Dementia is a progressive condition that affects a person’s cognitive abilities, including their memory, language, and problem-solving skills, which impacts their everyday daily activities. Currently, more than 55 million people have dementia worldwide, with over 60% living in low-and-middle-income countries. Every year, there, are nearly 10 million new cases (WHO 2023). In the UK, over 850,000 people are living with dementia and this number continues to rise. It will exceed 1 million before 2025. Despite the high prevalence of dementia, there is still a lack of understanding and awareness about the condition among the general public and within the health services.
One of the main challenges in providing effective care for people with dementia is the variability in their symptoms and needs. Dementia can affect people in different ways, and it can be challenging to provide person-centred care that meet the needs of each person. This is where Patient and Public Involvement (PPI) research can play a critical role, informing the development of services that are tailored to the needs of people with dementia.
PPI research involves engaging patients and members of the public in the research process, from the design and planning of research projects to the interpretation and dissemination of findings. PPI can help to ensure that research is relevant and meaningful for patients and the public and can help identify research questions and outcomes that are important to them.
In the context of dementia, PPI research can help to ensure that healthcare services are person-centred and responsive to the needs of people with dementia and their families. PPI research can help to identify the priorities and preferences of people with dementia and can inform the development of interventions and services that are tailored to their needs and the needs of their families.

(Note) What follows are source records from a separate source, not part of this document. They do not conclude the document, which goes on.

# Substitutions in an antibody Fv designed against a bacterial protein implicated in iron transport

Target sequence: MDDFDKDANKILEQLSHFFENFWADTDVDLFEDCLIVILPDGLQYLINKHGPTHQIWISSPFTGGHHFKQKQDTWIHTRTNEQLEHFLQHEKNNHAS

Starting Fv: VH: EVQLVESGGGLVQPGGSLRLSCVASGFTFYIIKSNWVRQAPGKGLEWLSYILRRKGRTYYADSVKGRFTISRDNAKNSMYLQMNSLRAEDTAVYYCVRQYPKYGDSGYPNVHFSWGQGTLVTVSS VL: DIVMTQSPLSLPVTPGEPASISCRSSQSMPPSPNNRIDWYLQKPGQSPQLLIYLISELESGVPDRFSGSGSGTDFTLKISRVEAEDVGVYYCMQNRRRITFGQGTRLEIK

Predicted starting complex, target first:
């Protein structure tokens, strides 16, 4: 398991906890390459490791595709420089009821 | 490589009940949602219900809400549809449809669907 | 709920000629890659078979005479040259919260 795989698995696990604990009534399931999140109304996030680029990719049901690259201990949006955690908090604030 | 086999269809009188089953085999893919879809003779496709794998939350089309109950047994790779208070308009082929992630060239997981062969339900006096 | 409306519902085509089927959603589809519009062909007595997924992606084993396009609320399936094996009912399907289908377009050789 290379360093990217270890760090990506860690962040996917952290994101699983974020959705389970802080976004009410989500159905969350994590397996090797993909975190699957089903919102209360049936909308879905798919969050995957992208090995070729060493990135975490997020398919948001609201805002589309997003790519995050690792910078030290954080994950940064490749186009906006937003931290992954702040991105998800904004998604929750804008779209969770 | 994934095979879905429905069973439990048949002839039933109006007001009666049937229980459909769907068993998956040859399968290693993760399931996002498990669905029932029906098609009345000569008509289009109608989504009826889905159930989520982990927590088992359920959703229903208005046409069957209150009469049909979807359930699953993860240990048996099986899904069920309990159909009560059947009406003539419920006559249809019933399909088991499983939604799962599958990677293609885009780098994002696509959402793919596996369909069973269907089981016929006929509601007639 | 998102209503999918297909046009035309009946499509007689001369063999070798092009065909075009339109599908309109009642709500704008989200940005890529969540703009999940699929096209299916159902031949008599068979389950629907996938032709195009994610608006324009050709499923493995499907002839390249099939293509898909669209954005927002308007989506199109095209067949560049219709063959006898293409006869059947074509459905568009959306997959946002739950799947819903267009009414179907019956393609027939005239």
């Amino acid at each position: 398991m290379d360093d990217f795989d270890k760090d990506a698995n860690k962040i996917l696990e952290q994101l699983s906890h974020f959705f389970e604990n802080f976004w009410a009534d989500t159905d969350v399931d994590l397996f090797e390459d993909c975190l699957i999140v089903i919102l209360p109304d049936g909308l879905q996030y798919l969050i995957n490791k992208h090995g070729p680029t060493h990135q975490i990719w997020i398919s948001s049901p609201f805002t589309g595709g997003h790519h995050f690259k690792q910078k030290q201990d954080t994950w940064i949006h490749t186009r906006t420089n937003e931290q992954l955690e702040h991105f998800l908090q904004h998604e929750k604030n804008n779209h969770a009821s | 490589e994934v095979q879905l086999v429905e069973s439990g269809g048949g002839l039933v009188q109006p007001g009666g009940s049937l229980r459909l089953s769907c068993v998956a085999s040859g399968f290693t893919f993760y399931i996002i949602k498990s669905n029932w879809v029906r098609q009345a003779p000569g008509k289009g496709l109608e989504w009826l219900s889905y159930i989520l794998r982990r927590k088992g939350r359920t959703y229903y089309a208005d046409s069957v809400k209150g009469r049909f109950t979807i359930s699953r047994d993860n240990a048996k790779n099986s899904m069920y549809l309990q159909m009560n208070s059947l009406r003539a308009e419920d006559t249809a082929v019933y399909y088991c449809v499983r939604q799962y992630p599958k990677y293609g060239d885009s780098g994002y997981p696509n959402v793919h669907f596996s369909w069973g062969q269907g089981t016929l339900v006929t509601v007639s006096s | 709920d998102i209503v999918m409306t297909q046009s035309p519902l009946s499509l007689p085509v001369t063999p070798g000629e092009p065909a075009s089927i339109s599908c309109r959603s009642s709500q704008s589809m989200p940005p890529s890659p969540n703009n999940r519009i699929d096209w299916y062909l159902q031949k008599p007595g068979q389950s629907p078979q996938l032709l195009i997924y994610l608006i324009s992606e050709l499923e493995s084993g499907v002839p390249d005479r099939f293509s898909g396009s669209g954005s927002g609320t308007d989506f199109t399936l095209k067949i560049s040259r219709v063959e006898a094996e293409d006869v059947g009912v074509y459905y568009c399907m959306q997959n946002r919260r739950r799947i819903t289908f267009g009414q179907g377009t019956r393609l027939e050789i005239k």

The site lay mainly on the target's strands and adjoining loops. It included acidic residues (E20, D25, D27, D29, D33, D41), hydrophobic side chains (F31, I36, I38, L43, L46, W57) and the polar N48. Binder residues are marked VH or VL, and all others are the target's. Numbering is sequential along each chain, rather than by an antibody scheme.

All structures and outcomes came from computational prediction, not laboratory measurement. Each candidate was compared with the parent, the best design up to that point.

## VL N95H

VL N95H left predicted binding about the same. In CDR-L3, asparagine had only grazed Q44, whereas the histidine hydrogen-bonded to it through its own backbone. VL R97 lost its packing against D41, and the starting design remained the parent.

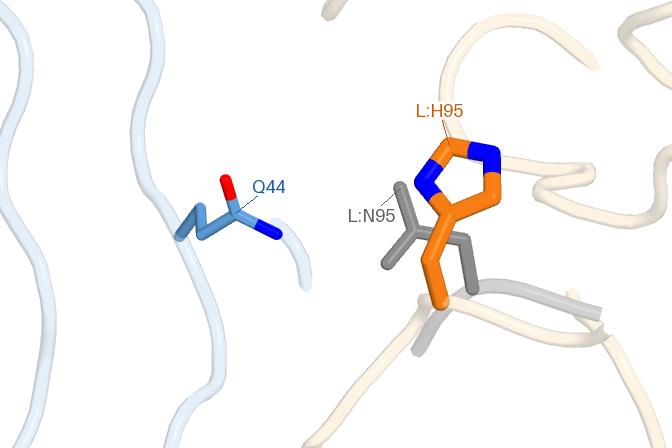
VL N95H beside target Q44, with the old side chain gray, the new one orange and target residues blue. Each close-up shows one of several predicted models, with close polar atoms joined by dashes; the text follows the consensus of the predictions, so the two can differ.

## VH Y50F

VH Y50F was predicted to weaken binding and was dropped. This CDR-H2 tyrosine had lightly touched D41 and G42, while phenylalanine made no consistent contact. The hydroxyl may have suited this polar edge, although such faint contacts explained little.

There have been some examples of PPI research in dementia care in the UK. For example, the Alzheimer’s Society has funded several PPI research projects aimed at understanding the experiences of people with dementia and their families, informing the development of services that meet their needs. The National Institute for Health Research (NIHR) has also funded several PPI research projects in dementia care, including studies that have involved people with dementia as co-researchers.
However, despite these examples, there is still a need for increased PPI research in dementia care in the UK. More research is needed to understand the experiences and needs of people with dementia and their families, particularly those from under-represented communities. PPI research can also help to ensure that healthcare services are responsive to the changing needs of people with dementia as the condition progresses.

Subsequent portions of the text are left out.